Twitterの「リスト」は、人を起点として投稿を集めていたけれど、フィードは、話題を起点として、投稿を集める。
かんたんな仕組みのフィードは、いくつかの検索ワードを用意して、ヒットした投稿を表示する。いわば検索セットだ。フィードはどのユーザーでも(ツールを使って)作成できる。
フィードの肝は、原則としてオープンなことだ。フィードを利用するために公開する必要があり、他人が公開したフィードをフォローできる。人の制作したフィードに「いいね」をつける仕組みもある。
自分のためのフィードも作れるが、人に使ってもらうためのフィードを作ってみたくなる、そんな構造になっている。
ニッチなフィードの心地よさ
フィードをTwitterの流儀で使うとしたら「#なにがしか」みたいなハッシュタグに引っかかる投稿を選別するフィードを作るのも良い。

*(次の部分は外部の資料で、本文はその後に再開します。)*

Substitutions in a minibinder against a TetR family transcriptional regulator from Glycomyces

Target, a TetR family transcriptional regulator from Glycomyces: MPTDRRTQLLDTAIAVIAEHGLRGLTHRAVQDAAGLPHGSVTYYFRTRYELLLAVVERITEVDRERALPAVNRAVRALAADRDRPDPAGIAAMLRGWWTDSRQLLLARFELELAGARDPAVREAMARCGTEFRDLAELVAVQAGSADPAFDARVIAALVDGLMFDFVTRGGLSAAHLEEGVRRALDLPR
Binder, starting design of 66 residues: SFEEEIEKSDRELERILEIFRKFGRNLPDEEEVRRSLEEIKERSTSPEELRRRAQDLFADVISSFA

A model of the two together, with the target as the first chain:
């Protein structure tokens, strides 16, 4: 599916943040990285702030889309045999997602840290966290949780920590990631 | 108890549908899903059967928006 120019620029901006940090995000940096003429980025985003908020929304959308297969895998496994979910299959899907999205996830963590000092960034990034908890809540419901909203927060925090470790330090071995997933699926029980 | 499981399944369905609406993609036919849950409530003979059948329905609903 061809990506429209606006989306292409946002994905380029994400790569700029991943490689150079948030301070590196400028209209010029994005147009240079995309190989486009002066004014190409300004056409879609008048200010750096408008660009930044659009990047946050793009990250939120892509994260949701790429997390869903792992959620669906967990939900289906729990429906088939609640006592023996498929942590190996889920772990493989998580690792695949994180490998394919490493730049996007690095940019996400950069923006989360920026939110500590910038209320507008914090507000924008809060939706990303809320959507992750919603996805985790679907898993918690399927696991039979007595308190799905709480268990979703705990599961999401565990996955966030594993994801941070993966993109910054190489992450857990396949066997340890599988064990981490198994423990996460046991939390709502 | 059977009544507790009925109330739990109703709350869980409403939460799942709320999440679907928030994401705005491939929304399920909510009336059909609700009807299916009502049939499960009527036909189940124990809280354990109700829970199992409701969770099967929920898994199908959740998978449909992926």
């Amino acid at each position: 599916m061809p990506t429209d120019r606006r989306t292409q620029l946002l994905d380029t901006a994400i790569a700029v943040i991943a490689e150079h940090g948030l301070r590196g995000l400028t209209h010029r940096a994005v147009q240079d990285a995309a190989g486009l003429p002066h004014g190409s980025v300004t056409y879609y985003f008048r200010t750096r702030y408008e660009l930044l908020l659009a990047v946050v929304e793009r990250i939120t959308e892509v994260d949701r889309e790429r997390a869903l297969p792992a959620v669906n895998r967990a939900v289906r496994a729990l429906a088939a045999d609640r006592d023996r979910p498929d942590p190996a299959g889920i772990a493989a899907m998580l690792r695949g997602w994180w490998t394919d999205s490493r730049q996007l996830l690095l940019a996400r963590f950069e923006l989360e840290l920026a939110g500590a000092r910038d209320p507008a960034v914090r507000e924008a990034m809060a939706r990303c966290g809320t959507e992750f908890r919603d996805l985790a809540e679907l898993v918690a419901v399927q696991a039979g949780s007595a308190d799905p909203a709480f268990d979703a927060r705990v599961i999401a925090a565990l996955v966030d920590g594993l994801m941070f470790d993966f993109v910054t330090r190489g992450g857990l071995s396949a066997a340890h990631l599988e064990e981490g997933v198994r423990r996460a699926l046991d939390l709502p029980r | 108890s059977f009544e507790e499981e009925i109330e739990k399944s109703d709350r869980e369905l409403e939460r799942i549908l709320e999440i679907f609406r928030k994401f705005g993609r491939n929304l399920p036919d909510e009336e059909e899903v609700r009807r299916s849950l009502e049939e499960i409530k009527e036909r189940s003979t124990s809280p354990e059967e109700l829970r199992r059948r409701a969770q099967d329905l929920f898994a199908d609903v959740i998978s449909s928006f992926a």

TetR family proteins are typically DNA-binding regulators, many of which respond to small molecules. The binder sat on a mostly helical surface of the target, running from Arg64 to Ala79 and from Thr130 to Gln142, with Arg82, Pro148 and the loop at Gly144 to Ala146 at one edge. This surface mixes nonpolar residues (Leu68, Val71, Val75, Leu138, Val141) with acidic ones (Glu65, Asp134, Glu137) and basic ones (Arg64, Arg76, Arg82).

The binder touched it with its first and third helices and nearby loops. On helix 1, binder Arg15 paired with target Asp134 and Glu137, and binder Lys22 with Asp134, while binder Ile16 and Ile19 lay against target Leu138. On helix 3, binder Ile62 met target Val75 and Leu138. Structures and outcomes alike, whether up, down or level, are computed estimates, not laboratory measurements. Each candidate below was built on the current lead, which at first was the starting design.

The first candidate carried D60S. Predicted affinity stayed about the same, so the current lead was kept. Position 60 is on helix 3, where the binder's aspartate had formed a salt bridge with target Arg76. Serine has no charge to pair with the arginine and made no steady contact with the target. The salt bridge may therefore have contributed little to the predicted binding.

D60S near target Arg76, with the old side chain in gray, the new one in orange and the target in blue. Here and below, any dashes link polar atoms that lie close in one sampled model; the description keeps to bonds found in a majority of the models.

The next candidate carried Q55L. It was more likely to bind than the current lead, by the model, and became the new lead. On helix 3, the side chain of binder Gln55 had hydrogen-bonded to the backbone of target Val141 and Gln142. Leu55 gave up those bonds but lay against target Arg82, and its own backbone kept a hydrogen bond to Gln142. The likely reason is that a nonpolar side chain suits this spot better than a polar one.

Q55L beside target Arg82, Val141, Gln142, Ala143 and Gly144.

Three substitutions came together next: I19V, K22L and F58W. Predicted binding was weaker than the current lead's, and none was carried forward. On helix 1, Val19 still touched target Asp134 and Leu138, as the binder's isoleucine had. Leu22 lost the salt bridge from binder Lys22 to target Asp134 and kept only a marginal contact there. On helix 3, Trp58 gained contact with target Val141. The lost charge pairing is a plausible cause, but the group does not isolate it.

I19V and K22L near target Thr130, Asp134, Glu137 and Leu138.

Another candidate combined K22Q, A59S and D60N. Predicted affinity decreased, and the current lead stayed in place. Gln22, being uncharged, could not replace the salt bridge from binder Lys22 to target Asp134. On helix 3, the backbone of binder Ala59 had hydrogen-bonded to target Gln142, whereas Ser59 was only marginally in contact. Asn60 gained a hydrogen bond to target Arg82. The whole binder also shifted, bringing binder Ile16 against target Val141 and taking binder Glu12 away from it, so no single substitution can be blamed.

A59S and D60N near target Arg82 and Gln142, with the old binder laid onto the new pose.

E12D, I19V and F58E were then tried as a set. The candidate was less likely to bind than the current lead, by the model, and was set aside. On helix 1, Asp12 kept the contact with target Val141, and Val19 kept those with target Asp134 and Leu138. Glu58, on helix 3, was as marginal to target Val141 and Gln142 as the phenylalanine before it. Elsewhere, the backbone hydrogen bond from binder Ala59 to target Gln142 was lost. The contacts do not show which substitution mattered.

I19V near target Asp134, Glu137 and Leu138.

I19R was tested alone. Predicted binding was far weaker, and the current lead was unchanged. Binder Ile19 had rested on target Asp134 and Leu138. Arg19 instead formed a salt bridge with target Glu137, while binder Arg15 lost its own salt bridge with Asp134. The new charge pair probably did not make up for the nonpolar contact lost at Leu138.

ニュースアカウントのまとめのような、特定のユーザーの投稿をキュレーションするフィードも作れる。それもまた良い。
しかし私はもっとニッチなフィードに惹かれている。
手前味噌で恐縮だが、「サメの洗濯」フィードというものがある。
「サメの洗濯」フィード……これは、「サメ」と「洗濯」という言葉が入った投稿を拾うフィードだ。開いたあなたはきっと、洗濯機で表れたり、干されたりするサメのぬいぐるみを目にして、つかの間の間和やかな気分を感じるはずだ。
そうあってほしいが、いつもサメの画像がでてくる訳ではない(ニッチすぎるからだ)。
それでもニッチなフィードは、作っておくと福があると思う。このフィードを作って公開しておくことで、見知らぬ誰かがサメを洗う様子を投稿してくれるかもしれない(そうあってほしい)。

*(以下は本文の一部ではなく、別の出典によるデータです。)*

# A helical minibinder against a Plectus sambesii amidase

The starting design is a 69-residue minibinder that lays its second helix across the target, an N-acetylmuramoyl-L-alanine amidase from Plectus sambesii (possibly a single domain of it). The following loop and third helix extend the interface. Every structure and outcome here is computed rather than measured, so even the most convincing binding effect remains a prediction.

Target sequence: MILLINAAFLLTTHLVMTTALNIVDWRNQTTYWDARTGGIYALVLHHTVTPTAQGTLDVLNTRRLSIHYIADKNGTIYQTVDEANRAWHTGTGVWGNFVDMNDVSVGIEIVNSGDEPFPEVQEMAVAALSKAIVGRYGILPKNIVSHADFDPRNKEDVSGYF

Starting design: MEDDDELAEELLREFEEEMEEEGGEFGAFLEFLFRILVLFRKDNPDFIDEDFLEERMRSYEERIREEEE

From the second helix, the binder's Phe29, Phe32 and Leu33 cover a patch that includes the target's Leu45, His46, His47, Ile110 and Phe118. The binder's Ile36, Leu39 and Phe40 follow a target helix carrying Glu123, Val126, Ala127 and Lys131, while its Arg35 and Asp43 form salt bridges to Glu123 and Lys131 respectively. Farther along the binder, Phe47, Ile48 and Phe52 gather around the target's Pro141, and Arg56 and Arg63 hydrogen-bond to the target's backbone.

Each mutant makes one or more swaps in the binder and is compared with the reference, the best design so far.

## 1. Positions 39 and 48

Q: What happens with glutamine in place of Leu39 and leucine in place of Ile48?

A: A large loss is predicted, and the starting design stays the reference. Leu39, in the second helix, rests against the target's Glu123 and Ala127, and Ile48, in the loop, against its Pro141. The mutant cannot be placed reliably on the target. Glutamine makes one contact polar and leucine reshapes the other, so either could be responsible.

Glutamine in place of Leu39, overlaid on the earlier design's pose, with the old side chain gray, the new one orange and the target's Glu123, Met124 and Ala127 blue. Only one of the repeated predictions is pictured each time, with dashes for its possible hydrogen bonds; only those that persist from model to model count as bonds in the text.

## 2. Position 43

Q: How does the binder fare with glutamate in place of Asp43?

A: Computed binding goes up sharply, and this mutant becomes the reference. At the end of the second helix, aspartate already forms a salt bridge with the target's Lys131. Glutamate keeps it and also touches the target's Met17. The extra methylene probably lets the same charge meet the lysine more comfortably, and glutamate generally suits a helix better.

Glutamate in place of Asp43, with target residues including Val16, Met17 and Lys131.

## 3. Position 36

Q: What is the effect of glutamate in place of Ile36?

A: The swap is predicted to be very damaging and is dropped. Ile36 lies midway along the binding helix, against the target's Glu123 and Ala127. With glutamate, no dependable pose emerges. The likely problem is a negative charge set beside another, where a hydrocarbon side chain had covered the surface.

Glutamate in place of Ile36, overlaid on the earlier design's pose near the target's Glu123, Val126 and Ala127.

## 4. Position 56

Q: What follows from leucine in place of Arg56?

ほどほどにニッチなテーマにしておくと、フィードは上手く機能する。これまた手前味噌だが、「カワウソ・ラッコ」フィードには、Blueskyユーザーのみなさんが投稿したカワウソの写真が毎日追加される(そしてフィード作者の私が喜ぶ)。 「たぶんスマホの話」フィードには、“一般人”なみなさんのスマホにまつわる何気ない一言と、“逸般人な”な方々のマニアックなトークが程よいバランスで現れる(と制作した私は思っている)。

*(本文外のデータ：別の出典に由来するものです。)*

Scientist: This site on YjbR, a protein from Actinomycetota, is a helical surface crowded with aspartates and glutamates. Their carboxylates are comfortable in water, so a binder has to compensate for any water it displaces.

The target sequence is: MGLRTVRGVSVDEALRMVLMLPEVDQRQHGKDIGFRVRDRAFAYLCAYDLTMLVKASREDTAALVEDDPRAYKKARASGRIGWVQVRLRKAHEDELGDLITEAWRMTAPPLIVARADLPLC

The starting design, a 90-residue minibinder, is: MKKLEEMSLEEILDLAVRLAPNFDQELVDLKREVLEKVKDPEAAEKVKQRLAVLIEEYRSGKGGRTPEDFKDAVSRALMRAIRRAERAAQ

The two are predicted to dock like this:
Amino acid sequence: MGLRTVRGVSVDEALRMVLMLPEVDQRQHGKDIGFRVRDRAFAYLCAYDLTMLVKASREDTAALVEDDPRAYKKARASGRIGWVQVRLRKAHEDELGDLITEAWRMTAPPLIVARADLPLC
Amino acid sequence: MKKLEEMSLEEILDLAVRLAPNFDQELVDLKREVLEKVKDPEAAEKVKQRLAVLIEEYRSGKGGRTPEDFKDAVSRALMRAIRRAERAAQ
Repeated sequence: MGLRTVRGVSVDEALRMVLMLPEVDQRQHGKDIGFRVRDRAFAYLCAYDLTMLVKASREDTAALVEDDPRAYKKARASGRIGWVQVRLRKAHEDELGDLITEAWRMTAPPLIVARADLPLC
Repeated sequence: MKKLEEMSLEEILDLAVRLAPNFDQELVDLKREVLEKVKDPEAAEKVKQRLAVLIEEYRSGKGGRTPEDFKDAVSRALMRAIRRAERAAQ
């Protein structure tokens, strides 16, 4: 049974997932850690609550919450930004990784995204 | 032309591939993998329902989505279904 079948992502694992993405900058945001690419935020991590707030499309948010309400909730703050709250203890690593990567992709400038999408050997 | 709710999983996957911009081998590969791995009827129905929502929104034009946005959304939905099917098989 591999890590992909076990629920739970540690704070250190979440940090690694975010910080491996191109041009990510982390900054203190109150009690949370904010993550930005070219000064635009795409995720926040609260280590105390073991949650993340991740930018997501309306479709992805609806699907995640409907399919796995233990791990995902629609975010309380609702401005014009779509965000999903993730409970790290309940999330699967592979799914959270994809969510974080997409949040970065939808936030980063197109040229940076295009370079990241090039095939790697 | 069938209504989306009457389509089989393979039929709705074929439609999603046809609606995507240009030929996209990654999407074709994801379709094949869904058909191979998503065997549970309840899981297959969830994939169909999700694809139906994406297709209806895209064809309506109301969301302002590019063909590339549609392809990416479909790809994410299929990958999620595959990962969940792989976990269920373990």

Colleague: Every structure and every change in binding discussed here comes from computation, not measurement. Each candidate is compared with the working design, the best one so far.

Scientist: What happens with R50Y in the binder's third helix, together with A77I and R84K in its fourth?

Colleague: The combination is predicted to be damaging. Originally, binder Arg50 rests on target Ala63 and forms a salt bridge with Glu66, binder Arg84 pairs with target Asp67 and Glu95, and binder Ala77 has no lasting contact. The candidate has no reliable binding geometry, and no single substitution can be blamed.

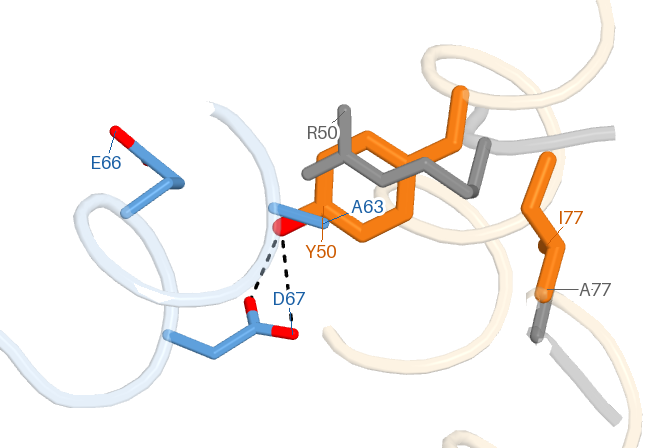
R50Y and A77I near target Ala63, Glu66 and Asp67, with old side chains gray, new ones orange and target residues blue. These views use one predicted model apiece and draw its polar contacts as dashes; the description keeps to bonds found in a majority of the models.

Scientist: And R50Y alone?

本当はフィード職人の制作したフィードをもっと勢いよく紹介したいのだが、ここで勢いよく書き出すとスクロールするのがウンザリする長さになりそうなので止めておく。その話は日を改めてしたい。
Blueskyでしか得られない栄養がある
もっとも、カワウソの写真がみたいというだけなら、Twitterで動物園のアカウントをいくつかフォローした方が、供給は潤沢だと思う。
そもそも、Blueskyの投稿の大半は、Twitterのおすすめ欄に並ぶほど話題を有益ではなく、商売っ気がにじみ出ている訳でもなく、心を揺さぶるものでもない。
だからこそ、良いのだ。フィードを通して眺めると、素朴で雑多な人びとの感想が目に入る。そこには投稿者の素朴な喜びが伴っていることが多く、見ていて厭きない。
公式アカウントやらインフルエンサーやらが少なく、レコメンデーションシステムも素朴な今のBlueskyだからこそ、情報ツールとしてではなく、人の好みを楽しめるのだと思う。Twitterが失ってしまった、好きを通して人とつながる機能が、Blueskyにはまだ生きている。